½ cup packed fresh cilantro leaves

½ cup packed fresh basil leaves

1 scallion, white and light green part, dark greens sliced and reserved for garnish

¼ cup extra-virgin olive oil

1 tablespoon fresh lime juice

2 tablespoons water

½ teaspoon salt

Pinch crushed red pepper flakes

For the bowls

1 pound skinless, boneless chicken breast, pounded to ½-inch thickness

3 ears corn, shucked

1 tablespoon olive oil

½ teaspoon salt

¼ teaspoon freshly ground black pepper

¼ teaspoon ground cumin

¾ cup quinoa

1 ¼ cups no-salt-added chicken broth

½ English cucumber, chopped

2 medium radishes, thinly sliced

Flesh of 1 ripe avocado, thinly sliced

4 lime wedges, for serving

For the bowls: Prepare a grill for direct heat. If using a gas grill, turn the heat to medium. If using a charcoal grill, light the charcoal or briquettes; when the briquettes are ready, distribute them evenly in the grill. For a medium-hot fire, you should be able to hold your hand 6 inches above the coals for 4 or 5 seconds. Have ready a spray water bottle for taming any flames.

Meanwhile, make the sauce: Combine the cilantro, basil, scallion, the ¼ cup of oil, the lime juice, water, salt and crushed red pepper flakes in a mini food processor; blend to form a smooth sauce.

Brush the chicken and the corn with the tablespoon of oil and season them with the salt. Then season the chicken with the pepper and the cumin.

Transfer the chicken and corn to the grill and close the lid. Cook the chicken for 4 or 5 minutes per side; cook the corn for about 15 minutes, until tender, turning it with tongs every 3 or 4 minutes so it is evenly cooked.

Let the chicken and the corn rest 5 for minutes, then slice the chicken and cut the kernels off the corn (reserving the cobs for another use, if desired).

Make ahead: The sauce, chicken and corn can be refrigerated up to 3 days. Bring to room temperature before serving.

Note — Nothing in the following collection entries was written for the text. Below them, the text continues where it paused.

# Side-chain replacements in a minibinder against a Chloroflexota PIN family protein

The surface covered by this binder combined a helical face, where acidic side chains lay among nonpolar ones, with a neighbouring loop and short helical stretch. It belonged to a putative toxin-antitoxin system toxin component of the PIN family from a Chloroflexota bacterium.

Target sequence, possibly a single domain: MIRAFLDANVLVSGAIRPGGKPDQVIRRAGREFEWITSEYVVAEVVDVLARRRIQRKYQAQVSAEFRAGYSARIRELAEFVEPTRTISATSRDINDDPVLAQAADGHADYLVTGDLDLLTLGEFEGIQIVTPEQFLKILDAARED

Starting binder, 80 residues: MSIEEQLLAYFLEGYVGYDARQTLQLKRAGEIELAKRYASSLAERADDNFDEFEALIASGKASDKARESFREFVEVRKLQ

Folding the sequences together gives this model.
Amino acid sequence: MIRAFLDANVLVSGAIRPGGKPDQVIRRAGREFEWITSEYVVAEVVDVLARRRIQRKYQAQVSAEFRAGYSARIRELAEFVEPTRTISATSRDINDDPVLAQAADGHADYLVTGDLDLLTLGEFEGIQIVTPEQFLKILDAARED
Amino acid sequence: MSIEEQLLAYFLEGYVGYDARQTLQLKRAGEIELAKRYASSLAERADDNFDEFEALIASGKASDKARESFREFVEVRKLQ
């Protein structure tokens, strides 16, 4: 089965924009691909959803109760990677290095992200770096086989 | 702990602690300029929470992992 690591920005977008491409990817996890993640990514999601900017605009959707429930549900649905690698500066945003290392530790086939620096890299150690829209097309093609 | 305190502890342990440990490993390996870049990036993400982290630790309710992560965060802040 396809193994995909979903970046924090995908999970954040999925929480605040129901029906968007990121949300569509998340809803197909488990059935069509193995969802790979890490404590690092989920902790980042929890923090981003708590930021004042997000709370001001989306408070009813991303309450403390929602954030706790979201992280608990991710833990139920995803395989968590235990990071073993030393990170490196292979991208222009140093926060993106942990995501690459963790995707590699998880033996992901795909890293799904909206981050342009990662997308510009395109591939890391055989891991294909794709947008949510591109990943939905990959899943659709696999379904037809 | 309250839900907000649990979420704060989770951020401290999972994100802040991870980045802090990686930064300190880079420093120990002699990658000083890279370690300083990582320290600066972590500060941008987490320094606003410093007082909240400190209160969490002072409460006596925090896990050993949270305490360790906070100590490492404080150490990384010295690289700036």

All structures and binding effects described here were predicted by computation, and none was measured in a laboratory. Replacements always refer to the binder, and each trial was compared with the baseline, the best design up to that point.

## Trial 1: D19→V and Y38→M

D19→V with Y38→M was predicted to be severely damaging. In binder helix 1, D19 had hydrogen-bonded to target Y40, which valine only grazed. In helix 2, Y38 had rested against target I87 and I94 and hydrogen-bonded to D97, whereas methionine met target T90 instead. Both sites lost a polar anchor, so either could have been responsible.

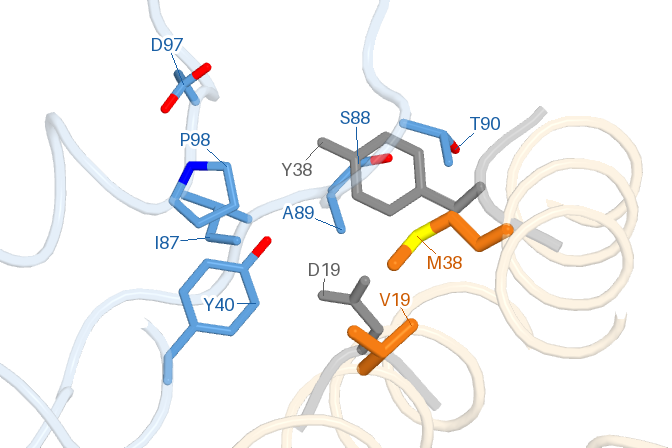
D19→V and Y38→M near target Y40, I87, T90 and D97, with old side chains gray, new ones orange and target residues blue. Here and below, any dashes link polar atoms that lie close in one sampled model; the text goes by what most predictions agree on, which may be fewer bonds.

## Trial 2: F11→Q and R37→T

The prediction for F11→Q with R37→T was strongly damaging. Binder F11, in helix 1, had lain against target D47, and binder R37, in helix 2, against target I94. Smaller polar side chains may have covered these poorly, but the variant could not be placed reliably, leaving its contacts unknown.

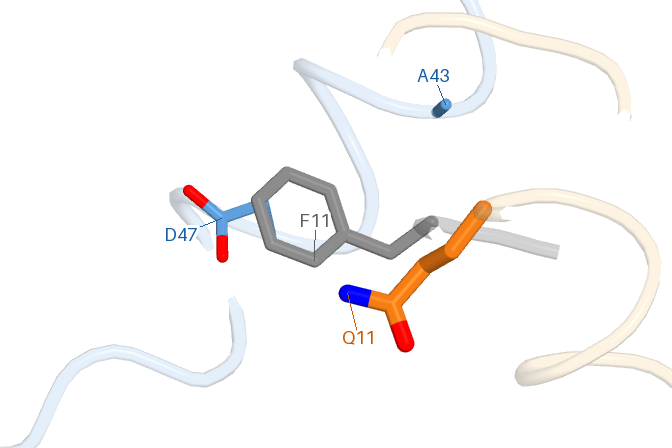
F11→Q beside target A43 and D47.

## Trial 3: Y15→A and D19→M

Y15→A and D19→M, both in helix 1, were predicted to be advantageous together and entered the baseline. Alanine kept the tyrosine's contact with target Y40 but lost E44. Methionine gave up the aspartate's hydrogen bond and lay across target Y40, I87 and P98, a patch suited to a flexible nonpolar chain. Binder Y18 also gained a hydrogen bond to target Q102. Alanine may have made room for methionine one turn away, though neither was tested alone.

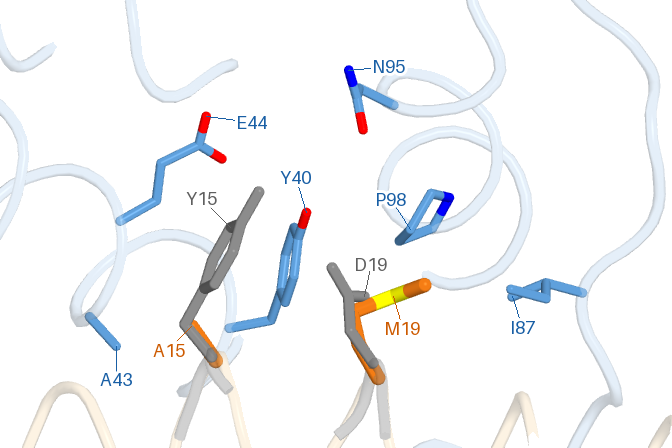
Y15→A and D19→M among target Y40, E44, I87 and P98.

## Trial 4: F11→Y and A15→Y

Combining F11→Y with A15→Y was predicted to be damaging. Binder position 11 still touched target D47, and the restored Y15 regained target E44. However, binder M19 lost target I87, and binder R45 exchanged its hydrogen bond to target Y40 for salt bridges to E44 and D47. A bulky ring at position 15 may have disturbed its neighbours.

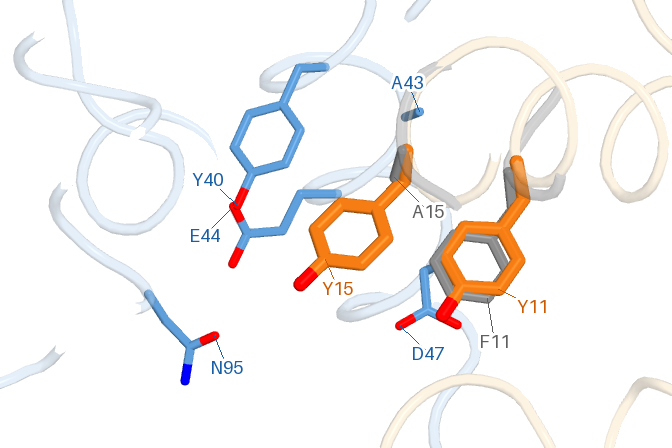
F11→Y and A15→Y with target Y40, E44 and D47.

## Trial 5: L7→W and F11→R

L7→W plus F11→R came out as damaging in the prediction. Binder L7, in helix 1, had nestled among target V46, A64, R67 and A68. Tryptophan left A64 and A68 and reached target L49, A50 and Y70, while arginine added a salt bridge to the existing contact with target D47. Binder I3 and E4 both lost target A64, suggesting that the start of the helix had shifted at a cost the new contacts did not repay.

When ready to serve, combine the quinoa and broth in a medium saucepan over medium-high heat. Once the liquid comes to a boil, reduce the heat to low, cover and cook for 12 to 15 minutes, so all the liquid is absorbed.

Uncover and fluff with a fork, then stir in the corn.

Divide the quinoa/corn mixture among individual bowls. Arrange the chicken slices, cucumber, radishes and avocado on top. Drizzle with the sauce and garnish with scallion greens and lime wedges. Makes 4 servings.

Nutrition per serving (using 6 tablespoons sauce): 490 calories, 33 grams protein, 38 grams carbohydrates, 25 grams fat, 4 grams saturated fat, 85 milligrams cholesterol, 560 milligrams sodium, 6 grams dietary fiber, 7 grams sugar.